PD-L1 testing variability may depend on several factors, such as interpathologist variability or the use of different IHC assays. Studies conducted to standardize PD-L1 testing in the clinical setting demonstrated concordant results using the 22C3, SP263, and 28-8 anti-PD-L1 antibodies in BC [73] and other tumors [74]; however, the SP142 assay seems to underestimate high PD-L1 positivity in approximately 20% of the tumors. In the same way, PD-L1 positivity can also be defined by different scoring systems: the percent tumor area covered by PD-L1-positive immune cells (IC score), assessed in atezolizumab trials, or the ratio of PD-L1-positive cells out of the total number of tumor cells (combined positive score), approved for pembrolizumab.
Tumor Mutational Burden
The presence of tumor antigenic epitopes, sprung from mutations in tumor cells, induces T-cell immune responses. BC is characterized by lower mutational loads than other tumors, but it varies among BC subtypes, with the highest average TMB for TNBC, followed by HER2+, and the lowest average for ER+. TMB-Hi tumors with a favorable immune-infiltrate disposition have been associated with a prolonged survival trend, but the statistical significance has not been achieved [75]. Further studies are needed to contrast this outcome.
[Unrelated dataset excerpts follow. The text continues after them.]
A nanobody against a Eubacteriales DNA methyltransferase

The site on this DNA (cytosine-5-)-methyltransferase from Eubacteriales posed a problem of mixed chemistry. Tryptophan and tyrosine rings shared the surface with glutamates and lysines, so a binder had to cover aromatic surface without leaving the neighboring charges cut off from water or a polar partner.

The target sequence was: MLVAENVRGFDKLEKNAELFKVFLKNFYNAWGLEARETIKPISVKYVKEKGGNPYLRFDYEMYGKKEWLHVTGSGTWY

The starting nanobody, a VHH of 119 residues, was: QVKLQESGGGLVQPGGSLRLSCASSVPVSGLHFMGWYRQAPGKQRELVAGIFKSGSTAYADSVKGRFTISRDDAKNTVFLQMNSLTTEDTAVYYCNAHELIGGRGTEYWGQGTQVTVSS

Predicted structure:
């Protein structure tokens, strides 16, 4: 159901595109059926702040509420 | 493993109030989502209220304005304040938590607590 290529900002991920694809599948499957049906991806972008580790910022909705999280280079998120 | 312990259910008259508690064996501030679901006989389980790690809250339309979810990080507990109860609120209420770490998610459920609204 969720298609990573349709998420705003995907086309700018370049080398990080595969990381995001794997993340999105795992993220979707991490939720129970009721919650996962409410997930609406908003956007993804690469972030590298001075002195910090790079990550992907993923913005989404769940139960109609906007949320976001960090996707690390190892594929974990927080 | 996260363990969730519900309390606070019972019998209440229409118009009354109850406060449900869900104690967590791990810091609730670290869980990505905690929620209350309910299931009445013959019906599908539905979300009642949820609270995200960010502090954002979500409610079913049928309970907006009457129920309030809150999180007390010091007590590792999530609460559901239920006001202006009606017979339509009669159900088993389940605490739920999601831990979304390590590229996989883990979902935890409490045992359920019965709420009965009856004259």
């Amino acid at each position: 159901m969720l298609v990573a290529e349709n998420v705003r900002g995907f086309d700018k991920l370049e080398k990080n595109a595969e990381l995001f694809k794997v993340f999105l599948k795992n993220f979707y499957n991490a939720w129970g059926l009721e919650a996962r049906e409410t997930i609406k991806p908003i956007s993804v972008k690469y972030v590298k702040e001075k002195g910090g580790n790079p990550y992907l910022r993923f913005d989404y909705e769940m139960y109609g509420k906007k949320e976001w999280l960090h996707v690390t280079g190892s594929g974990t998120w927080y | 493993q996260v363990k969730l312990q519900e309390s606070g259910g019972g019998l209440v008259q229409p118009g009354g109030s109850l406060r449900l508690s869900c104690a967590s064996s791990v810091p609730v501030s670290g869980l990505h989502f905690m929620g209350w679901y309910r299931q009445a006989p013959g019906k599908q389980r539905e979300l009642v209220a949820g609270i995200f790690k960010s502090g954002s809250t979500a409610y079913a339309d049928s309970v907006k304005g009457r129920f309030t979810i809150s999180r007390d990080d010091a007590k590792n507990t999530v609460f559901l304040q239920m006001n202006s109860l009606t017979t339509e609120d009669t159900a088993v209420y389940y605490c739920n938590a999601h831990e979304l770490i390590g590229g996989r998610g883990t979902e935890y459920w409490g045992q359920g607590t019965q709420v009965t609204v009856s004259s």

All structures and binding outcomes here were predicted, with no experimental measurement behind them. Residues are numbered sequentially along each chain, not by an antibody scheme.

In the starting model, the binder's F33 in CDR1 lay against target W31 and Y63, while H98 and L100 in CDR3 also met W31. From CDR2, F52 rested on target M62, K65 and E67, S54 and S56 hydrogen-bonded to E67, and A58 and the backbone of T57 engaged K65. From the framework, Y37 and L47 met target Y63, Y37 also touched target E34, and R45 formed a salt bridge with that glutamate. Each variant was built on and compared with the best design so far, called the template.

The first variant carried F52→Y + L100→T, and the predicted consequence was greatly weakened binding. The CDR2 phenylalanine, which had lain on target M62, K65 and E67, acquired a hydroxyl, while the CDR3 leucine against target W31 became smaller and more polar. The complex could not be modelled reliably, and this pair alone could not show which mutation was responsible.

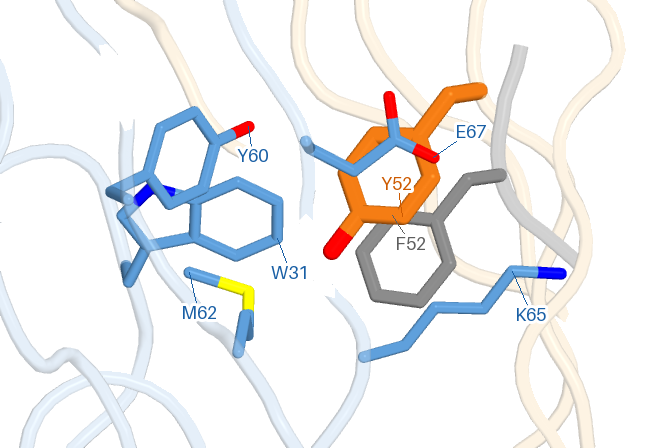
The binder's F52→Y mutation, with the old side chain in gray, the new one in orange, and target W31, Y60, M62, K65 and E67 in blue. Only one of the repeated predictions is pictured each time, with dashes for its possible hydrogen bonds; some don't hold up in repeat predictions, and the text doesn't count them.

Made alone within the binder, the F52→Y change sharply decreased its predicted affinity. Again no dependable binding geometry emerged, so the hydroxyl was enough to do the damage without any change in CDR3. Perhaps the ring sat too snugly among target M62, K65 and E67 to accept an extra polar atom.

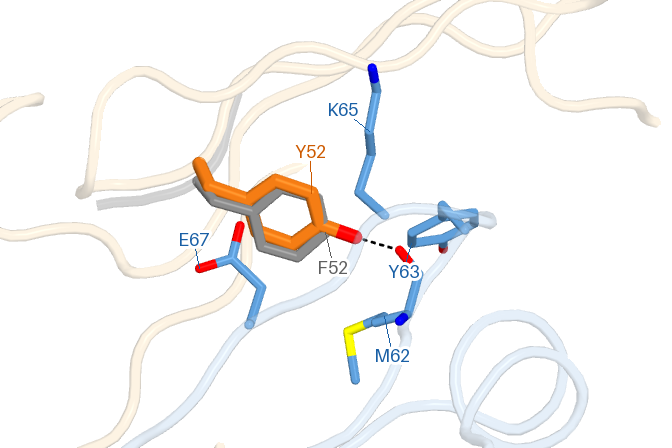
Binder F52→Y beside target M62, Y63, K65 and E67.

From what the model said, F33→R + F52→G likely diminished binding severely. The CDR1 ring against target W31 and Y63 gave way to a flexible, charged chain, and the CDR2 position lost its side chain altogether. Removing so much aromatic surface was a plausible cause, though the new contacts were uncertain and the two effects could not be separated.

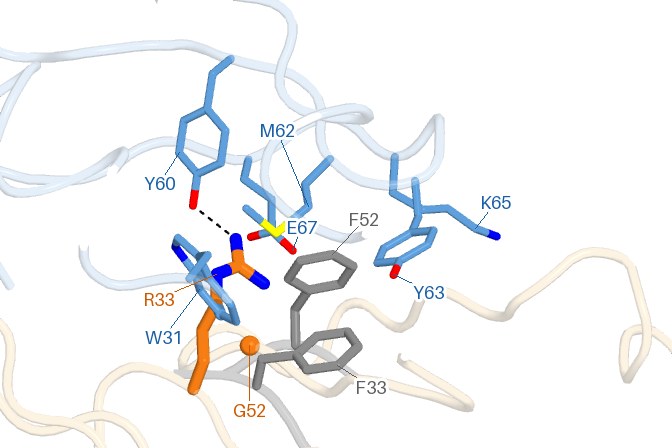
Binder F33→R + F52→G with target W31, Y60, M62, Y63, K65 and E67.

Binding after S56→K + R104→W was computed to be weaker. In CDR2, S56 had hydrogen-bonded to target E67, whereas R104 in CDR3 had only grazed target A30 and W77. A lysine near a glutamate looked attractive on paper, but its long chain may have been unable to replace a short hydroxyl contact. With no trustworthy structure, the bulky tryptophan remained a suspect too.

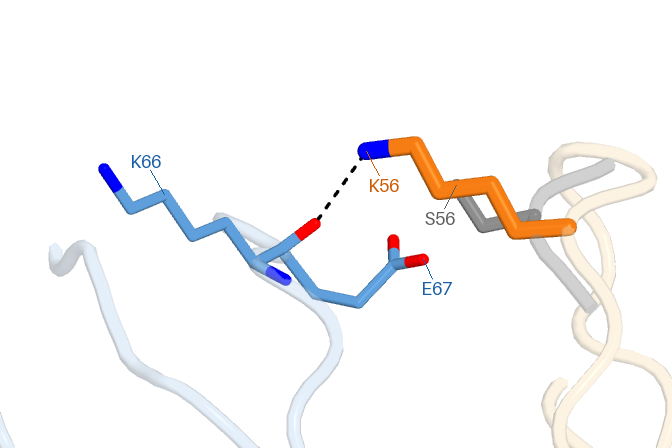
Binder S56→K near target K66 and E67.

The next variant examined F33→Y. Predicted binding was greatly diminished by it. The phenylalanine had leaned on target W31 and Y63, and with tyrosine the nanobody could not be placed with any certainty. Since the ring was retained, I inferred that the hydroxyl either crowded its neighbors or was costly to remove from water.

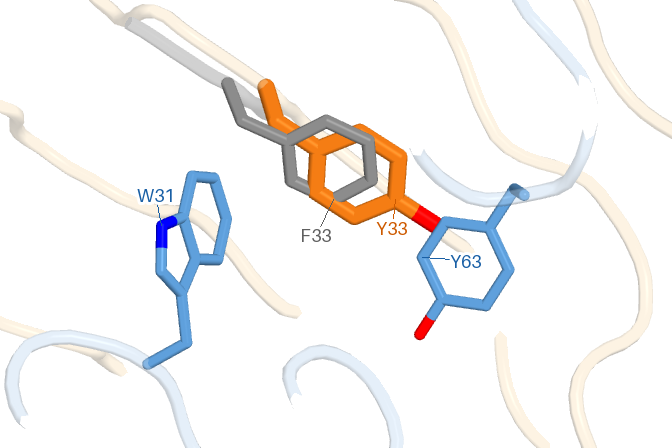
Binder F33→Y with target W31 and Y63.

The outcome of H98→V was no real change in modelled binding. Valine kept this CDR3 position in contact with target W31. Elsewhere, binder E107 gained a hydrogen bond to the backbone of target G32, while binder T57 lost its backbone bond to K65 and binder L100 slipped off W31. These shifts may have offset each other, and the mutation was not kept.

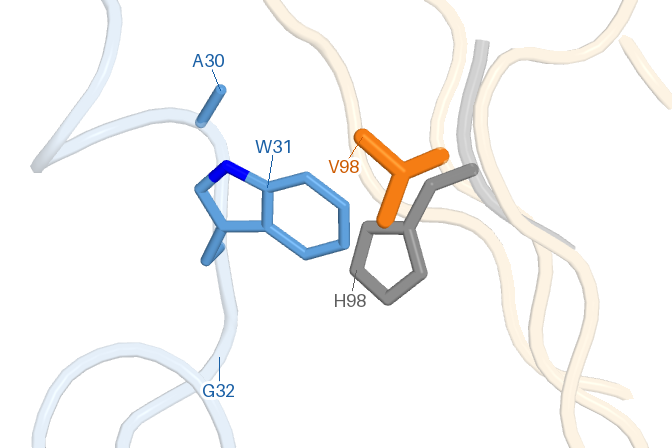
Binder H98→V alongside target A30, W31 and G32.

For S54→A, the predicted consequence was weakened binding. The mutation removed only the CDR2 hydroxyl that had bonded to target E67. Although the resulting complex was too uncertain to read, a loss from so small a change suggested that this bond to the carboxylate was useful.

Immune Gene Expression Signature
Several immune-related gene expression signatures have been described to typify the tumor immunogenicity in different cancer types, including TNBC (Table 3) [76-80]. In TNBC, a 4-gene signature including HLF, CXCL13, SULT1E1, and GBP1 showed correlation with the presence of high TILs after NACT and increased distant relapse-free survival in a multivariate analysis (HR 0.29, 95% CI 0.13–0.67) [80]. Another 7-gene module including C1QA, IGLC2, LY9, TNFRSF17, SPP1, XCL2, and HLA-F showed immune response pathway activation and better prognosis in an ER-negative BC cohort [76]. Although available data strongly suggest that immune gene signature will be a useful approach for defining the immune characteristics of tumors, future research should be conducted to define a unified gene expression profile that can be implemented in clinical practice.
Conclusion
This review highlights the inherent problem related with the TNBC definition, as it does not reflect the complexity of this disease including intrinsic molecular and immunological heterogeneity, and a huge variety of clinical phenotypes. In the near future, a better comprehensive subclassification of TNBC incorporating new and complete panels of biomarkers and immune-molecular signatures should be considered for the design of future clinical trials in early and advanced TNBC.
Acknowledgment
We would like to thank Breast Care and Dr. Saura for the opportunity to perform this review focused on TNBC.
Disclosure Statement
Dr. Ciruelos reports personal fees from Roche, Lilly, Novartis, and Pfizer. The other authors have no conflicts of interest to declare.
Funding Sources
The author(s) received no specific funding for this work.
Author Contributions
All authors contributed equally to this manuscript.